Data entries
........
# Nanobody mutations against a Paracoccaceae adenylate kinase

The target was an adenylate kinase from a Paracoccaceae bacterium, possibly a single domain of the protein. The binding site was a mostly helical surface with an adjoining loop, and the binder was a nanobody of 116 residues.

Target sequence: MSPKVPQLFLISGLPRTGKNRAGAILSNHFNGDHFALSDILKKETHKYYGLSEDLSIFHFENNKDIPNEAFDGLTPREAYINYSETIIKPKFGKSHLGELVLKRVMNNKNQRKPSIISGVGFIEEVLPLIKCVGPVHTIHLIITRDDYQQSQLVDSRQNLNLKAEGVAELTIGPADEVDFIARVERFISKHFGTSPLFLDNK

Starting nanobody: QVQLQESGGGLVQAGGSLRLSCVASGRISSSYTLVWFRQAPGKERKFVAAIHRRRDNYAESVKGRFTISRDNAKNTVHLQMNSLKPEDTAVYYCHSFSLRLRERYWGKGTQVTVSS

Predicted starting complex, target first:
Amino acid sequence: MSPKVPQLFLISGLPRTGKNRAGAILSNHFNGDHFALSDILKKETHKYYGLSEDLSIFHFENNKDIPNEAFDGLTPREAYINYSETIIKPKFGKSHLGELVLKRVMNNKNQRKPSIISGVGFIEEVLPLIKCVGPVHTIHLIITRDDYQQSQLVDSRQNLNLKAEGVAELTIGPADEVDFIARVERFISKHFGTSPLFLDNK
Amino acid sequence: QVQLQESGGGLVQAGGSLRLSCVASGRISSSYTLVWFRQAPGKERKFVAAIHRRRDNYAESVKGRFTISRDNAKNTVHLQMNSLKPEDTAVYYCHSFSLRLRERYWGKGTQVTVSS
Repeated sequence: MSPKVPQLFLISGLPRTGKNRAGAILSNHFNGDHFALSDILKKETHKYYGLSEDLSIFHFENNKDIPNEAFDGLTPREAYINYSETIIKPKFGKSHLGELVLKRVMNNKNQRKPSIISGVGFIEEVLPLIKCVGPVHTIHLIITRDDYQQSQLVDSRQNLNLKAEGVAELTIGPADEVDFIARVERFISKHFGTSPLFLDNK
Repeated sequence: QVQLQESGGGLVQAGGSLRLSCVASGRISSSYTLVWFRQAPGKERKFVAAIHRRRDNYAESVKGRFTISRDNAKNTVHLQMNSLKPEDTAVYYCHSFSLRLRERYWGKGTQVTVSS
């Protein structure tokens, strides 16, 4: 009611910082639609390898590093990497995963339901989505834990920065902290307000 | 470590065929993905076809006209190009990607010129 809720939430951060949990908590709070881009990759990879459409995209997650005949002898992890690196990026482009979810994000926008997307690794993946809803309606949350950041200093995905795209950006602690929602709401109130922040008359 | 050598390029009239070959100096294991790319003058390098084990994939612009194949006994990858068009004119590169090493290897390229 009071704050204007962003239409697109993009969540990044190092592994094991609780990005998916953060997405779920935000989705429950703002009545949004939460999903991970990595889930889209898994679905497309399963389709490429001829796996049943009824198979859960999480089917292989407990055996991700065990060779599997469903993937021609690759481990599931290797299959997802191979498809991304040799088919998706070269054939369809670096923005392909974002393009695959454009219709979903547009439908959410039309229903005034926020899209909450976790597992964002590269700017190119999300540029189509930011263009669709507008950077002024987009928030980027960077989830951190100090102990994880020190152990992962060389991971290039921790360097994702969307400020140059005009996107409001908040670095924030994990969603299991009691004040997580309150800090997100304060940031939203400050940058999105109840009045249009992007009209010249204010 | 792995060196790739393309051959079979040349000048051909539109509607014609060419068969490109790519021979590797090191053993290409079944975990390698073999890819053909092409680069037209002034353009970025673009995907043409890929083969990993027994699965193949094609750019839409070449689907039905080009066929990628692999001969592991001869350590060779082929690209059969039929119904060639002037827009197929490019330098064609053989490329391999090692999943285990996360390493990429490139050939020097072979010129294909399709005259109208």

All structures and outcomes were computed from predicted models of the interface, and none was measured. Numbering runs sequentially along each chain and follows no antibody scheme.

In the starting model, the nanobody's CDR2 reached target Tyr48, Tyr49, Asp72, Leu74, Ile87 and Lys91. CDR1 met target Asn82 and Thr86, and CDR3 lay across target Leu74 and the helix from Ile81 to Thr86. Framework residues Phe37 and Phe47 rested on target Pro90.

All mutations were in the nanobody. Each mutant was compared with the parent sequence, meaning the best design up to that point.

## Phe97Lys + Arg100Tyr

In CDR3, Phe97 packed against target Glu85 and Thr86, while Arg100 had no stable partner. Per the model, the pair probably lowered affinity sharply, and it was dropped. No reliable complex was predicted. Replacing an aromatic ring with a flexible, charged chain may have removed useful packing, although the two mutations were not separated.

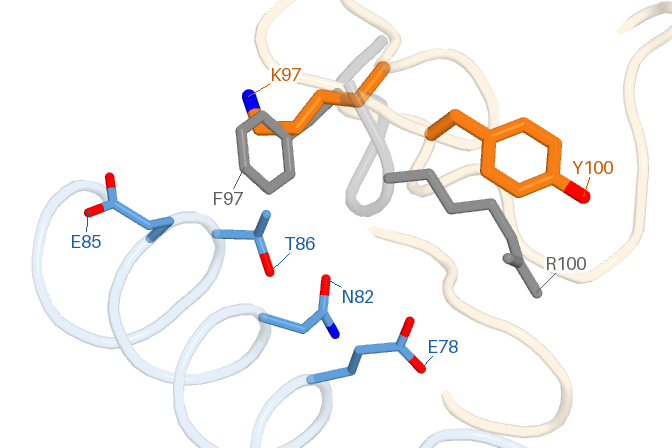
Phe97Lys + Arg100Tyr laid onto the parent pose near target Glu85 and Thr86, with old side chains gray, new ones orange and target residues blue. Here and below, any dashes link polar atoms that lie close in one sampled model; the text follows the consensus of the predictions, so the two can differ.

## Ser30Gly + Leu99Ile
........
* Work to be completed: In the records above, find each line that holds the word "Amino"; copy all such lines.

* Task result:
Amino acid sequence: MSPKVPQLFLISGLPRTGKNRAGAILSNHFNGDHFALSDILKKETHKYYGLSEDLSIFHFENNKDIPNEAFDGLTPREAYINYSETIIKPKFGKSHLGELVLKRVMNNKNQRKPSIISGVGFIEEVLPLIKCVGPVHTIHLIITRDDYQQSQLVDSRQNLNLKAEGVAELTIGPADEVDFIARVERFISKHFGTSPLFLDNK
Amino acid sequence: QVQLQESGGGLVQAGGSLRLSCVASGRISSSYTLVWFRQAPGKERKFVAAIHRRRDNYAESVKGRFTISRDNAKNTVHLQMNSLKPEDTAVYYCHSFSLRLRERYWGKGTQVTVSS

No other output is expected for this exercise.